- The Washington Times - Thursday, April 19, 2007

DES MOINES, Iowa. — The presidential campaign usually begins in Iowa at the Straw Poll in Ames in August of the year before the election. This event is only for the Republican candidates, but it normally marks the beginning of the action in this, the first state to hold a caucus or primary.

This year, with its national front-loading compulsions, the beginning was four months early at the Republican Lincoln Day Dinner in Des Moines on April 14. All 10 of the major announced candidates signed up to come, plus two minor candidates who were not on the program, and all of them showed up except for Rep. Duncan Hunter whose plane connection was unexpectedly cancelled.

It was neither a debate nor a dialogue. It was a promenade, that is, a stately parade of the aspirants, one after the other, at the dinner with hospitality dessert bashes afterward for dinner attendees so that they could speak one on one, if only very briefly, with the candidates in person.

I think that Iowans, albeit proud and jealous of their-first-in-the-nation role in the presidential role, were not quite ready for the hoopla this early, and for sitting through all of the speeches, I could not help but notice a certain reserve.

The major candidates did their best to get through the reserve. Rudy Giuliani, the surprise front-runner in all the national polls, is a superb public speaker and did well to open the evening.
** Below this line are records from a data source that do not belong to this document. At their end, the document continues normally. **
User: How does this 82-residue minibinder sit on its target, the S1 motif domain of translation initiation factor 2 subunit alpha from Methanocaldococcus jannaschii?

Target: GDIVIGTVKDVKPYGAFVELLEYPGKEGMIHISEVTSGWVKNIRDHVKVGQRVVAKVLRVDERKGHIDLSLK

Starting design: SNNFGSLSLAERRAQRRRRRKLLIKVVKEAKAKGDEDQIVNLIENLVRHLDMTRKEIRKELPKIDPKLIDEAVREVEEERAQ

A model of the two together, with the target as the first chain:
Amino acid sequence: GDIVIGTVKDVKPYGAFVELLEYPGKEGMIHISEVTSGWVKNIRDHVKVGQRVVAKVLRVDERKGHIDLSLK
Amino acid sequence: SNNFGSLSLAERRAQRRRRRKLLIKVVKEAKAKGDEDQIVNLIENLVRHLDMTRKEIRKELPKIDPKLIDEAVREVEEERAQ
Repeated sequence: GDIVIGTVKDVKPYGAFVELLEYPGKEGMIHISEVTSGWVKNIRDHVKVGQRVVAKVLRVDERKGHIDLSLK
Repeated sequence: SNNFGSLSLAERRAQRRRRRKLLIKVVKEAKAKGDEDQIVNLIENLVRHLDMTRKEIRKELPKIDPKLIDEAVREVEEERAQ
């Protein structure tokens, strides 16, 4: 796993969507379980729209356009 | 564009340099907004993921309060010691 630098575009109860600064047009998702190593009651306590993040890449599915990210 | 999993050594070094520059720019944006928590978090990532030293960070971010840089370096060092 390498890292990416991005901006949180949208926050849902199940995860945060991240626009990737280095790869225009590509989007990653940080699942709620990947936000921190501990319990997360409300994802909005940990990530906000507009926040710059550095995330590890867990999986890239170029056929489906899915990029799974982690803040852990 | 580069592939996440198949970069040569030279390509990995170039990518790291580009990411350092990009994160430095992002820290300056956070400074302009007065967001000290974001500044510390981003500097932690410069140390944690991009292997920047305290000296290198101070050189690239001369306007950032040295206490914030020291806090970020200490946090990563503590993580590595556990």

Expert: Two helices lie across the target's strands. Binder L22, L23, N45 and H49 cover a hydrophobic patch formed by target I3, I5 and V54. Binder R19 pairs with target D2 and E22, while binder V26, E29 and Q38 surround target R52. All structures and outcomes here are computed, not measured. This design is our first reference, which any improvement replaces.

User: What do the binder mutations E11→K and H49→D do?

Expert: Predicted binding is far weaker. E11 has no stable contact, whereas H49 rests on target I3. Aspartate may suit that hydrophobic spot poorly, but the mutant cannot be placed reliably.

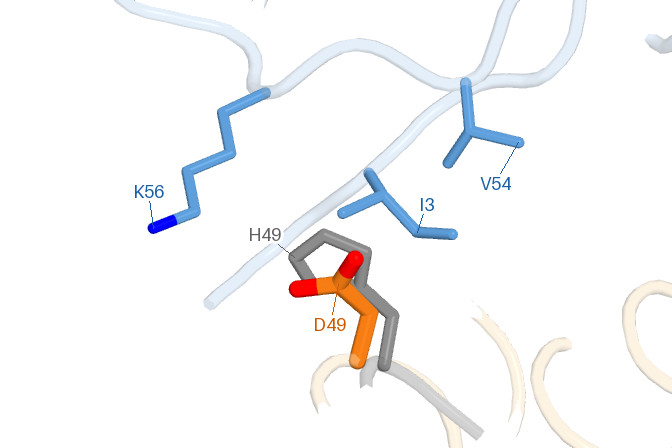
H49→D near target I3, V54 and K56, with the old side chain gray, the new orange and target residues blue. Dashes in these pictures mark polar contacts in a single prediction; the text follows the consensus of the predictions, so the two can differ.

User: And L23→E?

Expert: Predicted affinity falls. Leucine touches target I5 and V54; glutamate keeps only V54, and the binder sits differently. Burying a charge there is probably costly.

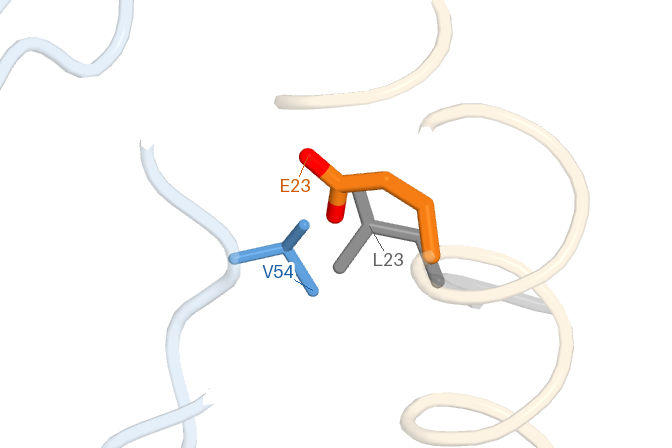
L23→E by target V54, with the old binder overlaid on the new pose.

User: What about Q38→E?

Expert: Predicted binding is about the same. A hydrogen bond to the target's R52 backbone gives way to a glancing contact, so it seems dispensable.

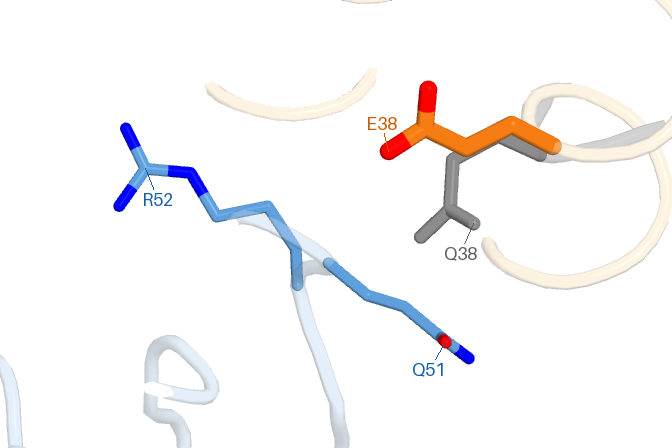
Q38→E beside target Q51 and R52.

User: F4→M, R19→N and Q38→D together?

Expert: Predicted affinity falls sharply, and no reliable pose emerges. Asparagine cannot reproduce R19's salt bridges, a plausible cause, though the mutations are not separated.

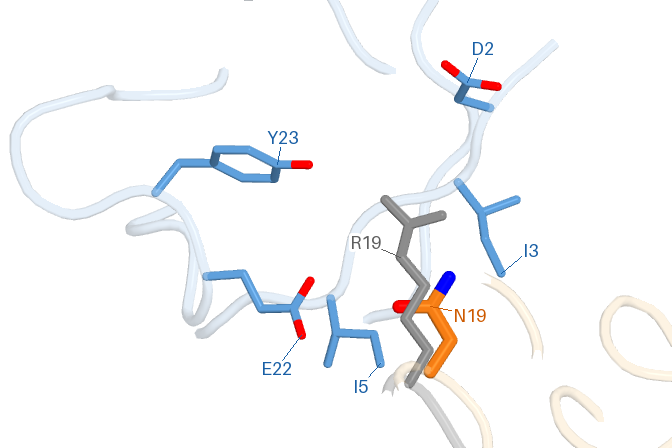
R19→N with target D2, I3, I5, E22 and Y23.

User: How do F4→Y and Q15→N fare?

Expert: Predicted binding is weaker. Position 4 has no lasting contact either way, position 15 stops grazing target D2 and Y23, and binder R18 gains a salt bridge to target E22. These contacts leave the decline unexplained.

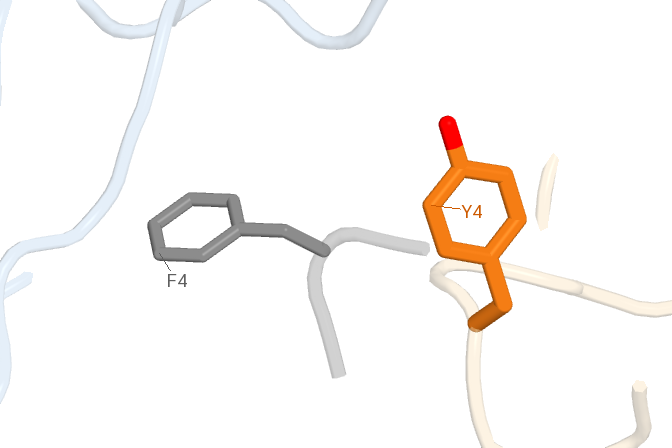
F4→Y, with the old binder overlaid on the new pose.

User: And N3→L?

Mitt Romney, the dark horse who trails in the polls but is expected to be a finalist next year, showed off his family and his easy charisma, not only to the dinner crowd, but by placing himself, his wife and his son, Josh in the lobby to meet everyone who came and wanted to shake his hand. Mr. Giuliani was in and out, and did no visible schmoozing, but most of the other candidates made themselves available before and after the dinner.
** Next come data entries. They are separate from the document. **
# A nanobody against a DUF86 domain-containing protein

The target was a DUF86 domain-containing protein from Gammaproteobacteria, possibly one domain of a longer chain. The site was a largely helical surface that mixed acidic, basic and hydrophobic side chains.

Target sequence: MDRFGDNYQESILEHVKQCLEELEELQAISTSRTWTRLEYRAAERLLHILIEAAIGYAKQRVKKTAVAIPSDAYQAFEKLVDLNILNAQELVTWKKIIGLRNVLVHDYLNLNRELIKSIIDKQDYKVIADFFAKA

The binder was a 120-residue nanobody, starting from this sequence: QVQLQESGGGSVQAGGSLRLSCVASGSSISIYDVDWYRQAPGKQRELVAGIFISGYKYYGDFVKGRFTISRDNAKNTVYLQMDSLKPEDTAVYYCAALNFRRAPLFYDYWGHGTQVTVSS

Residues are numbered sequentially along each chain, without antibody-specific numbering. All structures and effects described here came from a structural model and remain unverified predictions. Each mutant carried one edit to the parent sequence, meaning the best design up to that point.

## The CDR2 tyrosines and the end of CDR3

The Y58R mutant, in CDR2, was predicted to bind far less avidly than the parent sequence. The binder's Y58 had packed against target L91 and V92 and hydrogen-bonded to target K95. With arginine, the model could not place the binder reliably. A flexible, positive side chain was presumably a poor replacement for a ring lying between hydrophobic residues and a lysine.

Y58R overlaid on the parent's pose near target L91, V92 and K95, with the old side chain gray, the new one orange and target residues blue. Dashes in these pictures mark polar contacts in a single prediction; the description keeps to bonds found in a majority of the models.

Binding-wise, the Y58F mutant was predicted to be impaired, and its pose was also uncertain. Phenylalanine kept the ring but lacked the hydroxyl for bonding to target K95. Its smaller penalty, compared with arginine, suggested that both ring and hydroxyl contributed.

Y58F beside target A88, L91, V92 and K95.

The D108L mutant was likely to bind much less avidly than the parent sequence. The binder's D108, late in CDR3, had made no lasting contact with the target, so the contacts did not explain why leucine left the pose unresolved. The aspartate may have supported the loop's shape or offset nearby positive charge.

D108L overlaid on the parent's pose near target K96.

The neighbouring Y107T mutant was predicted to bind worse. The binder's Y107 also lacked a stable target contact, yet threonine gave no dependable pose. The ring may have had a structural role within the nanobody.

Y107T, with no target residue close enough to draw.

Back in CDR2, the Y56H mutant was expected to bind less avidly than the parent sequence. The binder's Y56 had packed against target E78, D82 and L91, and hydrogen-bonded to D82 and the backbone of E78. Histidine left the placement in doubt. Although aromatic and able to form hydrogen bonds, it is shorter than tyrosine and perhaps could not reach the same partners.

John McCain, who now trails Mr. Giuliani in the polls (although the margins are narrowing), came just before the dinner, reserving his crowd-mingling for afterward. He made the most dramatic speech of the night, beginning with his pro-life credentials, but making most of his remarks about the ongoing world threat by Islamofascist terrorists. He sobered up and touched an already sober crowd and he received perhaps the evening’s warmest applause when he finished.

Former Wisconsin Gov. and Health and Human Services Secretary Tommy Thompson made a passionate appeal as the “candidate of ideas” and listed his impressive resume as an innovator in welfare and education reform.

Probably the least well-known candidate to the Iowa audience, Mike Huckabee, showed himself to be a true son of Hope, Ark. (from where another unknown candidate of the other party had emerged almost two decades before). Giving out his three published public-policy books at his table in the reception area before the dinner and playing guitar with his rock band in a large reception afterward, he demonstrated perhaps the most personality range of all the candidates (what is it about these boys from Hope?)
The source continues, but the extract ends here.